Wheelchair ramps weren't an architectural requirement in public buildings until the 90s, but only after people with disabilities and allies fought for their rights to fully participate in society over decades, starting with Judy Heumann's winning lawsuit in 1970 against the NY Board of Ed that was preventing her equal access to the workplace because she uses a wheelchair. That was following by blocking traffic that got a weak bill passed, and then sit-ins that eventually forced politicians to listen and act. Check out Crip Camp, where activist Denise Jacobson said, "You can pass a law, but until you change society's attitude, that law won't mean much." And now we generally agree that everyone should have access to participate fully in society despite any form of disability. Right???
Early AIDS activists watched friends and loved ones die for years before they could get enough of an audience to have an effect on policy. "Sickness and death from HIV/AIDS was brought to a virtual standstill in the USA . . . by a vigorous public health campaign designed not around treating those who became infected, but by preventing infection in the first place." But it took years of activism, from 1979 to 1986, and many celebrities dying and children dying before public health started to issue PSAs, to actually teach the nation how to prevent the spread.

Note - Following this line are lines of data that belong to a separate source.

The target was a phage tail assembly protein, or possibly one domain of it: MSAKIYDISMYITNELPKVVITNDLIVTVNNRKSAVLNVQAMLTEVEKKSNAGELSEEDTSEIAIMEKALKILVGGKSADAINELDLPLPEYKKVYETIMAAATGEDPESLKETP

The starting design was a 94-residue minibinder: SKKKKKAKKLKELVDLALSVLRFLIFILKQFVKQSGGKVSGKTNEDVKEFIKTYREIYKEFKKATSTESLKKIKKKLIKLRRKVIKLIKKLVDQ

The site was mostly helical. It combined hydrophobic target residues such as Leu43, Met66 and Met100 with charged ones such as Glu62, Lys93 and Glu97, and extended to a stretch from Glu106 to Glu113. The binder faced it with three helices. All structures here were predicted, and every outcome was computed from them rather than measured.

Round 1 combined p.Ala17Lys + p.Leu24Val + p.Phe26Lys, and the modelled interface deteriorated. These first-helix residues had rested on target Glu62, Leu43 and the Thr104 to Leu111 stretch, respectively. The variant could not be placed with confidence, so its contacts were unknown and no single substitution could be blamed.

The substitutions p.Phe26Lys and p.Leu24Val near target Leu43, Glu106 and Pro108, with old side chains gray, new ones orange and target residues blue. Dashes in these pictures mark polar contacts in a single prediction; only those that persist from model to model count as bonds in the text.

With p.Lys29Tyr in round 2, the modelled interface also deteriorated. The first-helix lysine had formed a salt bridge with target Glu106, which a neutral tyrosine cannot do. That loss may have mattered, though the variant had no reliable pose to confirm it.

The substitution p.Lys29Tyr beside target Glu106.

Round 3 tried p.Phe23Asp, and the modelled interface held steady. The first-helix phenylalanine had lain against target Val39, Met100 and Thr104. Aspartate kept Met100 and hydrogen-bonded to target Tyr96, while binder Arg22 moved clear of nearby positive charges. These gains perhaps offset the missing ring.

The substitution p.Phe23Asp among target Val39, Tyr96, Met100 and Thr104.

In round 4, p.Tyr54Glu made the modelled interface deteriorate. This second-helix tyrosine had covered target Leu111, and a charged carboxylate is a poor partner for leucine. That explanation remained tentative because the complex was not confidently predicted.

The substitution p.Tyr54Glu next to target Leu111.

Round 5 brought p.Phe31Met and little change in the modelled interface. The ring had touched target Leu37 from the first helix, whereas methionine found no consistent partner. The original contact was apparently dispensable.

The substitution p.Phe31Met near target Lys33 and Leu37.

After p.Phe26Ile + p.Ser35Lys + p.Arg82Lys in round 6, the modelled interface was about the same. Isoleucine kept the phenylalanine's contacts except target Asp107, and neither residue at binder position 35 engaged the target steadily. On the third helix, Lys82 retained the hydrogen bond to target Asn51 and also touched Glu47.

It takes a really long time to convince governments to impose safety measures that, in some way, affect people's freedom to do their own thing. It's not necessarily a bad thing on its own. to be careful about legislation, but it's very frustrating to be living during the activism phase watching so many children get sick. We've got children dying of Covid already. And lots of celebrities. But there's a huge coverup or spin or denial that has people claiming that, for instance, a fatal heart-attack at 13, 17, 27, and 44, all within a day of each other, is totally normal now. When my healthy friend succumbed to a heart attack in his early 60s, people were so fast to say that people die of heart attacks in their 60s all the time!! Instead of, you know, sorry for your loss. It's all ABC: Anything but Covid.

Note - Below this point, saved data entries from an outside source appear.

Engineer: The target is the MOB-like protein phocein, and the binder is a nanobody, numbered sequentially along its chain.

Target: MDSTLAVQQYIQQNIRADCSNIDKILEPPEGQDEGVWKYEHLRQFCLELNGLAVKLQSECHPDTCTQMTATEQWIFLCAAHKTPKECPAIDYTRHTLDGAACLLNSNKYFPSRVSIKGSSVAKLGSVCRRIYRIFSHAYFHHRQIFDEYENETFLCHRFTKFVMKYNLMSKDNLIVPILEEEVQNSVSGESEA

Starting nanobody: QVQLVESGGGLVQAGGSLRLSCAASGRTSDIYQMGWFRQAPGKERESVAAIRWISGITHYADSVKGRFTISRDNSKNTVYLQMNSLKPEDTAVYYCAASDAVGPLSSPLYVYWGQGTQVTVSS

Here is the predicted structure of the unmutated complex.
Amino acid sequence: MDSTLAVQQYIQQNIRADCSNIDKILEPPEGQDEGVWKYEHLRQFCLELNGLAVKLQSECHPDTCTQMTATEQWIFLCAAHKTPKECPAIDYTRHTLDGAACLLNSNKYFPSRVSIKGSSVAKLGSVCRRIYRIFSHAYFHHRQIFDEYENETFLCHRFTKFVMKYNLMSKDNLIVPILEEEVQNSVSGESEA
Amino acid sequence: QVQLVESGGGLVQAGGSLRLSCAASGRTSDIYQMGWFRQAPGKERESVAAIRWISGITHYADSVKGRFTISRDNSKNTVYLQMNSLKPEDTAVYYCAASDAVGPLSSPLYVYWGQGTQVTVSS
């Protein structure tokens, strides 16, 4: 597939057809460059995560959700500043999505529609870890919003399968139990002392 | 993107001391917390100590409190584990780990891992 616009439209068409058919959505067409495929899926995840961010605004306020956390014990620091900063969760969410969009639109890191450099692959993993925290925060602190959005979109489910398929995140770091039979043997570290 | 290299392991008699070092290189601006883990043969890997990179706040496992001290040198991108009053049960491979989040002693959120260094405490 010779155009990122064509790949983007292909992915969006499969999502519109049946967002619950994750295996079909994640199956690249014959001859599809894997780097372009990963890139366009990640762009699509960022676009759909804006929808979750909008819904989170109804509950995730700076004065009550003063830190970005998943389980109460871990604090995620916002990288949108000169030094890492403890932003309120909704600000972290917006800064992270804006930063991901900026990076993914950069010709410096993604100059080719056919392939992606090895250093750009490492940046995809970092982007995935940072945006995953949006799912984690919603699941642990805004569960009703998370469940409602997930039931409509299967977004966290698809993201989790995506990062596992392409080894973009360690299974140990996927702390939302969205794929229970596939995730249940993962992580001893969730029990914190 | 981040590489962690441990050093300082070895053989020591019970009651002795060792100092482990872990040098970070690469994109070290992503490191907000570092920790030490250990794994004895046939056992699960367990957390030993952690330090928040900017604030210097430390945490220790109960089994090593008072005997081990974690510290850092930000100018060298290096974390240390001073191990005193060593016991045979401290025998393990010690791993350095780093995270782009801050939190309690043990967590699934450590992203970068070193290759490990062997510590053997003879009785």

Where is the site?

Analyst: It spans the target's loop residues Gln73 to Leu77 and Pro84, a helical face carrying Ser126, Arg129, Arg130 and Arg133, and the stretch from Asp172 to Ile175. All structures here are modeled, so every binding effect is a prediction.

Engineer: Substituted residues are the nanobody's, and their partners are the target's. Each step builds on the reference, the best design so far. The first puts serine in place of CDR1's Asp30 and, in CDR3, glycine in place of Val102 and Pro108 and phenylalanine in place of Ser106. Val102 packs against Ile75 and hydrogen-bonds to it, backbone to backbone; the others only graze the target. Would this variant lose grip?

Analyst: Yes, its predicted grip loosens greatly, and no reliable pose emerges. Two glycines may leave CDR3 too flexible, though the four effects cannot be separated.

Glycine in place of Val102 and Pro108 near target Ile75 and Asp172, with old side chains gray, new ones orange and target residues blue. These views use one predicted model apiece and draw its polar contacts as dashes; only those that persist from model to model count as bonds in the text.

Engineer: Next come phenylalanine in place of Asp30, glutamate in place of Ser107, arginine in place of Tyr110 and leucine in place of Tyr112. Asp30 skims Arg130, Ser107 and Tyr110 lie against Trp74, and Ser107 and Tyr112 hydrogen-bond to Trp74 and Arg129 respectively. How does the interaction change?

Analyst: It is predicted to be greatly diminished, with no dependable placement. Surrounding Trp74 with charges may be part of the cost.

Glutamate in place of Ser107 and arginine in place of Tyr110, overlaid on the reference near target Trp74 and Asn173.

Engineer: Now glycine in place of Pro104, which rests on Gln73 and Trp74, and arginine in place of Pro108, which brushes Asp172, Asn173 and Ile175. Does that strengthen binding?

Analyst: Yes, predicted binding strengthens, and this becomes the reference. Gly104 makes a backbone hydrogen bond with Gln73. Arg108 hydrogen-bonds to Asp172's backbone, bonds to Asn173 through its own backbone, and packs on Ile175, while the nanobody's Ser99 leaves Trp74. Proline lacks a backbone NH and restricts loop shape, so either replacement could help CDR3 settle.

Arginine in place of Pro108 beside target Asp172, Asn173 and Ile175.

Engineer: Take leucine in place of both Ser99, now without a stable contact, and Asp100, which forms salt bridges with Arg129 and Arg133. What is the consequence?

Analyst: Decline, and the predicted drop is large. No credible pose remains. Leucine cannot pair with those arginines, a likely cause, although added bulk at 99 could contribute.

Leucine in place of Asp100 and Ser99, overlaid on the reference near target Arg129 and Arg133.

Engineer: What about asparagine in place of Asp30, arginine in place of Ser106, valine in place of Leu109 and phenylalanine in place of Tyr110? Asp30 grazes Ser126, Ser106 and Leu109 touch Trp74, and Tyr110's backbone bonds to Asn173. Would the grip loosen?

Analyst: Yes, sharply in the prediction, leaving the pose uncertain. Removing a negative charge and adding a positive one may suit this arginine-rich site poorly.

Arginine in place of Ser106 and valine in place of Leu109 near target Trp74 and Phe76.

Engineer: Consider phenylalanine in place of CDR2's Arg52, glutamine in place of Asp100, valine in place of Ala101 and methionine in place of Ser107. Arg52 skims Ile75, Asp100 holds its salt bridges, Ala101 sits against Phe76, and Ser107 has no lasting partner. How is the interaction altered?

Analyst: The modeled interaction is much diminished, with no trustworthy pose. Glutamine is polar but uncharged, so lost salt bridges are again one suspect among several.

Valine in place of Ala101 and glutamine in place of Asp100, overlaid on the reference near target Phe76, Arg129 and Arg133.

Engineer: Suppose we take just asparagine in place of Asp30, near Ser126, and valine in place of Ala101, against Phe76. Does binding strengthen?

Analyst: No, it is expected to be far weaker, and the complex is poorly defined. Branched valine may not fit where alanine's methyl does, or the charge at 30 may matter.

"As the ninth Covid wave grows, NSW Health doesn't say 'wear masks'. It says, 'please don't be beastly to the people who wear masks,' like they're anxiously wringing their hands and begging the bully not to beat up the spotty kid. This is what passes for public health in 2023."
This is exactly the complaint I had about the WRDSB messaging back in September 2022:
"Please remain kind, considerate and respectful to those who choose to continue wearing a mask."
As I said then, the phrasing implicitly puts NOT masking as the default. It paints those who are making this random choice to wear a facial covering as odd ducks we should try not to beat up if we can help it.
From HSW Health:
"With Covid-19 cases increasing in the community, som people, including people at higher risk of severe illness, may choose to war a mask to protect themselves, such as when in indoor settings or on public transport. Be kind and considerate of someone's choice to wear a mask."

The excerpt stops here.